Maximization for Normal Error

For \(N(0,1)\), the pdf is \(f(z) = e^{-z^2/2} / sqrt(2*\pi)\), giving likelihood \(L = (1/sqrt(2*\pi))^n * e^{- \sum (x_{i} - a)^2 / 2}\). Log likelihood becomes \(-n/2 * log(2\pi) - \sum (x_{i}-a)^2 / 2\). We see that in order to maximize this function, we need to minimize \(||(x_{i}-a)||_2^2\), which is equivalent to minimizing the square of L2-norm.

Key concepts

Location Model

In mathematical statistics, the location model represents a situation where observations differ from some central value, known as the location parameter, by some random error. Imagine you have a target and each shot lands at a slight random distance from the bullseye, which in this context is the location parameter.

The simplest form of a location model can be expressed as \( X_{i} = \theta + e_{i} \), where \( X_{i} \) represents the observed data, \( \theta \) is the location parameter we're trying to estimate, and \( e_{i} \) represents the random error added to each observation. These errors are considered independent and identically distributed (iid), meaning they follow the same probability distribution and are statistically independent from each other. A powerful aspect of the location model is that it can provide insights into the structure of a dataset by isolating the 'signal' (\(\theta\)) from the 'noise' (\(e_{i}\)).
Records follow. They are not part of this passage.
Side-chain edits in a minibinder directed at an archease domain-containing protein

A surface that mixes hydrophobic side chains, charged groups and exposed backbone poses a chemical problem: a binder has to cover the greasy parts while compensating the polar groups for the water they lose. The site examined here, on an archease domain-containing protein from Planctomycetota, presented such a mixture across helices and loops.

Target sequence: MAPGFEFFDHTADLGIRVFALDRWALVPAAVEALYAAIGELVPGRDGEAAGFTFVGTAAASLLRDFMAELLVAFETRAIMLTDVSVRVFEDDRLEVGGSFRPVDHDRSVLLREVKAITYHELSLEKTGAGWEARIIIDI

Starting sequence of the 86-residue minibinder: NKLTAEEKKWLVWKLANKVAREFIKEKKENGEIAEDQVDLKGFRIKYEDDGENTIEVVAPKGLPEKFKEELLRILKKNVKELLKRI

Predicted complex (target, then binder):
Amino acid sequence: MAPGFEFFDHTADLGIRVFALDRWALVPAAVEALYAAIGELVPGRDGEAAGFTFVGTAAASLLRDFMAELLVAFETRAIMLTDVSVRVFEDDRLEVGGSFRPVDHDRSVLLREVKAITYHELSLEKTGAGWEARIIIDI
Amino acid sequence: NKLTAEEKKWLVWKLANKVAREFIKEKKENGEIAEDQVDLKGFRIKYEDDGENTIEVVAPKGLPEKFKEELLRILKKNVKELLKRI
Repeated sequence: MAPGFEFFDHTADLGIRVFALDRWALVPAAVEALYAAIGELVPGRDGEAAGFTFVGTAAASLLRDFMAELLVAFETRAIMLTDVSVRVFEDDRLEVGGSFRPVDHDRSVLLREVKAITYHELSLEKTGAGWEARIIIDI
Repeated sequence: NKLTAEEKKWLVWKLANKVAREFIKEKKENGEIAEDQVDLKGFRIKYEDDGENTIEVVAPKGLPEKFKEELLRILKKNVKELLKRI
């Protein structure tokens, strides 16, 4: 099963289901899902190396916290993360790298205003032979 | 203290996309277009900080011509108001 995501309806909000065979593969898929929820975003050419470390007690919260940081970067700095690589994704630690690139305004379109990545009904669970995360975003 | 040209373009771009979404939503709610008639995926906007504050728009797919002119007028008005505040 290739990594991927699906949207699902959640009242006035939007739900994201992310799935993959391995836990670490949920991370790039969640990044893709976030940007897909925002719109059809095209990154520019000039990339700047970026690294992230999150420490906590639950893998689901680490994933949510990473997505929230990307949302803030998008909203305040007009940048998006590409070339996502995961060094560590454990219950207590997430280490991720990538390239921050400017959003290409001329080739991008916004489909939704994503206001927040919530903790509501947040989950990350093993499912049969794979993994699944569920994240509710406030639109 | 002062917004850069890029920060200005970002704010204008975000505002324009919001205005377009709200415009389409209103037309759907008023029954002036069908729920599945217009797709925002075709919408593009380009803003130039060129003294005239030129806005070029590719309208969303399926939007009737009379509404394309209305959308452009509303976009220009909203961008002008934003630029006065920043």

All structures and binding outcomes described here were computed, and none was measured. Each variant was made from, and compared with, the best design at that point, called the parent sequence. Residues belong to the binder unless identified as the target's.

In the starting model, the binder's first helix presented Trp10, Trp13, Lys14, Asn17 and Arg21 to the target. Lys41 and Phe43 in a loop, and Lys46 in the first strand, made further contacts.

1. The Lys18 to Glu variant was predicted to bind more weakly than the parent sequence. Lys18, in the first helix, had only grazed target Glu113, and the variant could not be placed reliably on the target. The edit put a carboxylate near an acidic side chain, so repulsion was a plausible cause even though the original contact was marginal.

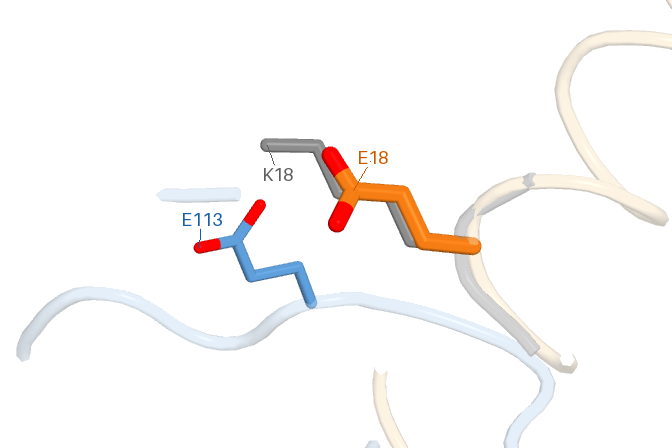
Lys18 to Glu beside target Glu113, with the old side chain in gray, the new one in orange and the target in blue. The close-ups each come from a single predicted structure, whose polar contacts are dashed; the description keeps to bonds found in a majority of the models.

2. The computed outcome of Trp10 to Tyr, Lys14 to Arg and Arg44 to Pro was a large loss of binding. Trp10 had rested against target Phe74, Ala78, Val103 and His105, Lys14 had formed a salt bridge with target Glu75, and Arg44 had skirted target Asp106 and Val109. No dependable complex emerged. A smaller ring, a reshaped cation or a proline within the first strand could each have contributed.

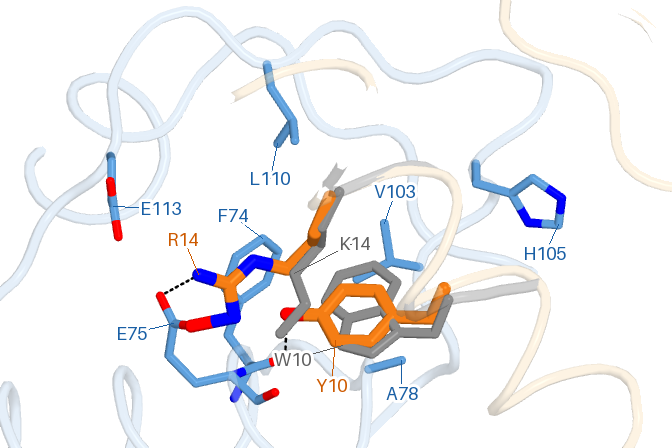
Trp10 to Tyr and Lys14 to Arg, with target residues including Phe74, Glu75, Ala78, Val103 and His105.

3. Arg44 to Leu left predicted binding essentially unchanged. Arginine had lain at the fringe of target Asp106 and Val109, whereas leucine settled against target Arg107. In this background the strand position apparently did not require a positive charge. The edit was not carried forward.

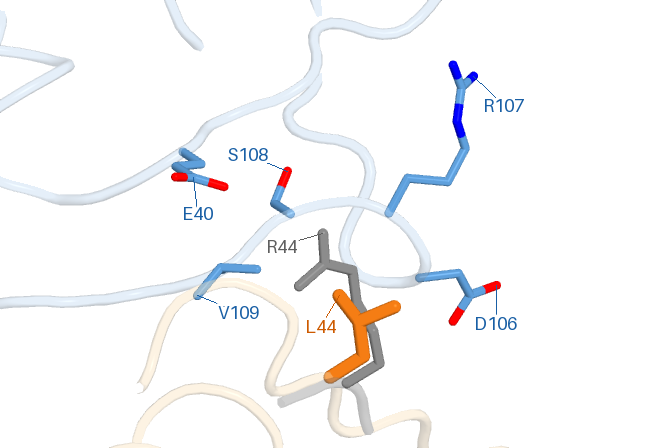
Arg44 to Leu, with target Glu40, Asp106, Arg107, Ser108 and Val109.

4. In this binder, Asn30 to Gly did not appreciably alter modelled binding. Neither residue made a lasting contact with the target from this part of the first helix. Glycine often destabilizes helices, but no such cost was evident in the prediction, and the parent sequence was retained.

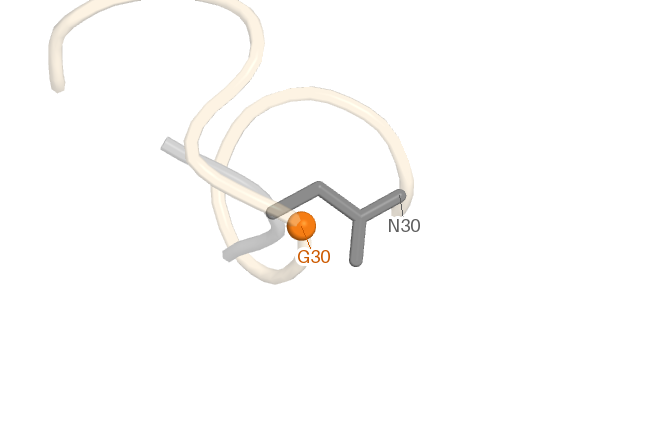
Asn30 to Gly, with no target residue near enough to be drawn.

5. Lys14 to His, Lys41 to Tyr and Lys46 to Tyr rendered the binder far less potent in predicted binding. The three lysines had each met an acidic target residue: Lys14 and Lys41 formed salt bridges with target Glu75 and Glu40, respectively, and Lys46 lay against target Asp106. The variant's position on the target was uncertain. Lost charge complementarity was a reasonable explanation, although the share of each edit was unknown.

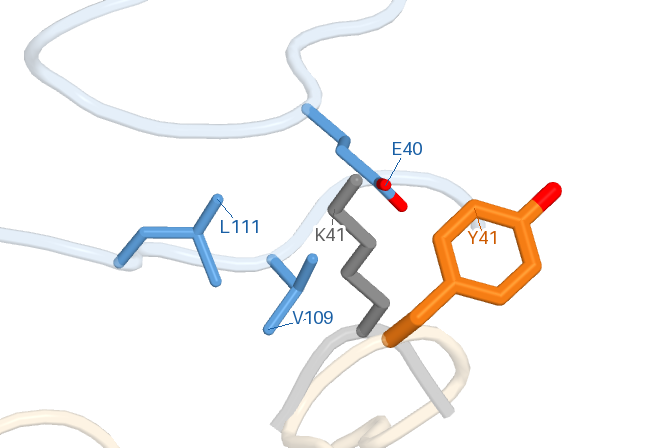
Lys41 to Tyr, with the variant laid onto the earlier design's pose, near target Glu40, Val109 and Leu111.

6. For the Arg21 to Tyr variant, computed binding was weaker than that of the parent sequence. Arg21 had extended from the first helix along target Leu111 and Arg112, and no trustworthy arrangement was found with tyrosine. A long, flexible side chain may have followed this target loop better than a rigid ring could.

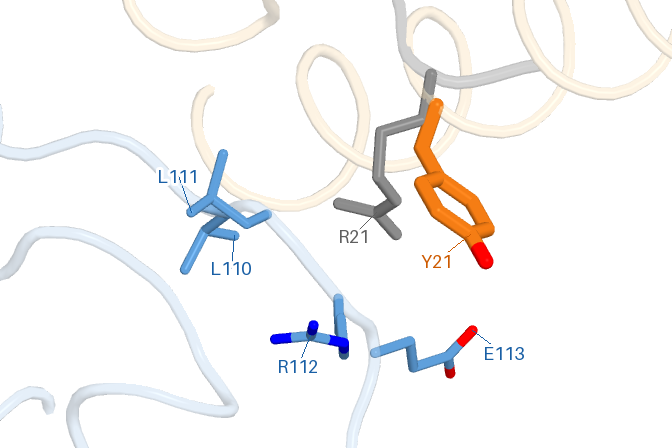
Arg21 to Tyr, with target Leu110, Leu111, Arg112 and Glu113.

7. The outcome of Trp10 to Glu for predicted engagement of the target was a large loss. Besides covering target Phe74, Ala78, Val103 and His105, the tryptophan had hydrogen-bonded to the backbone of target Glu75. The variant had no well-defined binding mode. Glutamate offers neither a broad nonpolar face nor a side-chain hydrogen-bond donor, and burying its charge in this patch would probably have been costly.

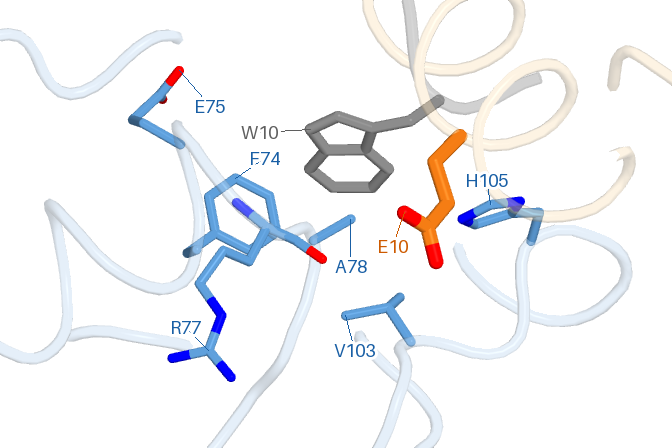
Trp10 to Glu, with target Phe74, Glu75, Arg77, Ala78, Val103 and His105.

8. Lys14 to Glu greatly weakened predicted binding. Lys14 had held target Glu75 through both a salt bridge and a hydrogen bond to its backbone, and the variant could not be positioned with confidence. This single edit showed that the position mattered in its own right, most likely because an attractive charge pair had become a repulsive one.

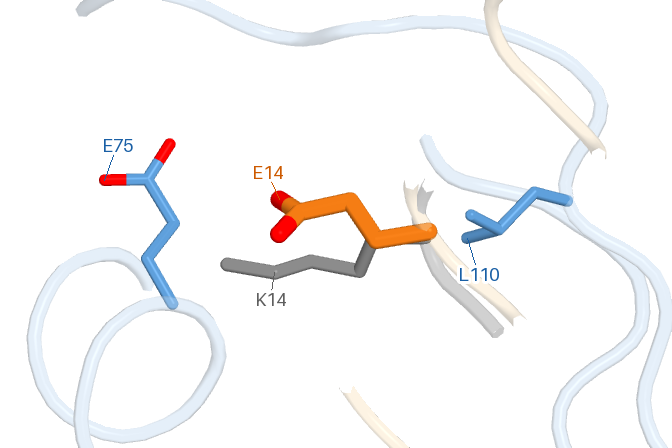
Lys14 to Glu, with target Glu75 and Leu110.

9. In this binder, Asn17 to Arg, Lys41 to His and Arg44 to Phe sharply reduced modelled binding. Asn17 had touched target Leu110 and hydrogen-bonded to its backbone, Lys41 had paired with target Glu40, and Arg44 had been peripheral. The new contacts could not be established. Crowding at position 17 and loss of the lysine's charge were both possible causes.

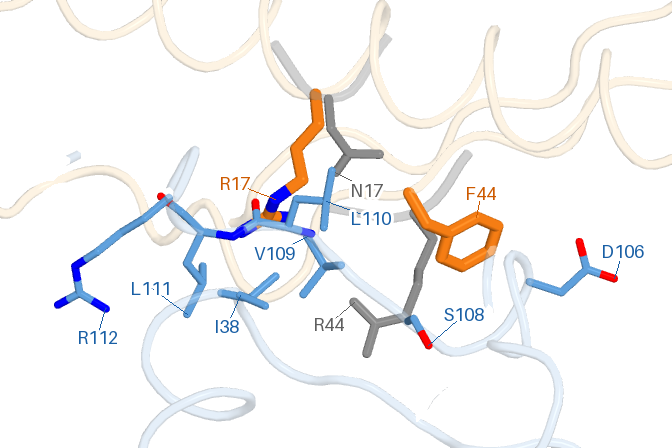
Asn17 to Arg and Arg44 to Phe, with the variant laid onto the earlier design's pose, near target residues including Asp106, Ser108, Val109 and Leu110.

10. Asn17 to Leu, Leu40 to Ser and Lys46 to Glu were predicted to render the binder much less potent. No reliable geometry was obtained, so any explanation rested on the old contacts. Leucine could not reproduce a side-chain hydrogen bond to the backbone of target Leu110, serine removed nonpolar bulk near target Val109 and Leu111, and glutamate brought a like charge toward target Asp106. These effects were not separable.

When considering a dataset in vector form, the goal is often to estimate the vector \( \boldsymbol{\mu} \) in a simpler subspace \( V \). Here, we aim to find a value that best represents the central tendency of our data given the random variations. This means we are looking for a point in our subspace \( V \) that is closest to our observational vector \(\mathbf{X}\), hence the connection to 'norms' which measure distances in vector spaces.

Likelihood Maximization

The principle of likelihood maximization is central to statistical inference. To estimate parameters of a statistical model, we use observed data to find the parameter values that make the observed data most probable - this process is what we call maximizing the likelihood.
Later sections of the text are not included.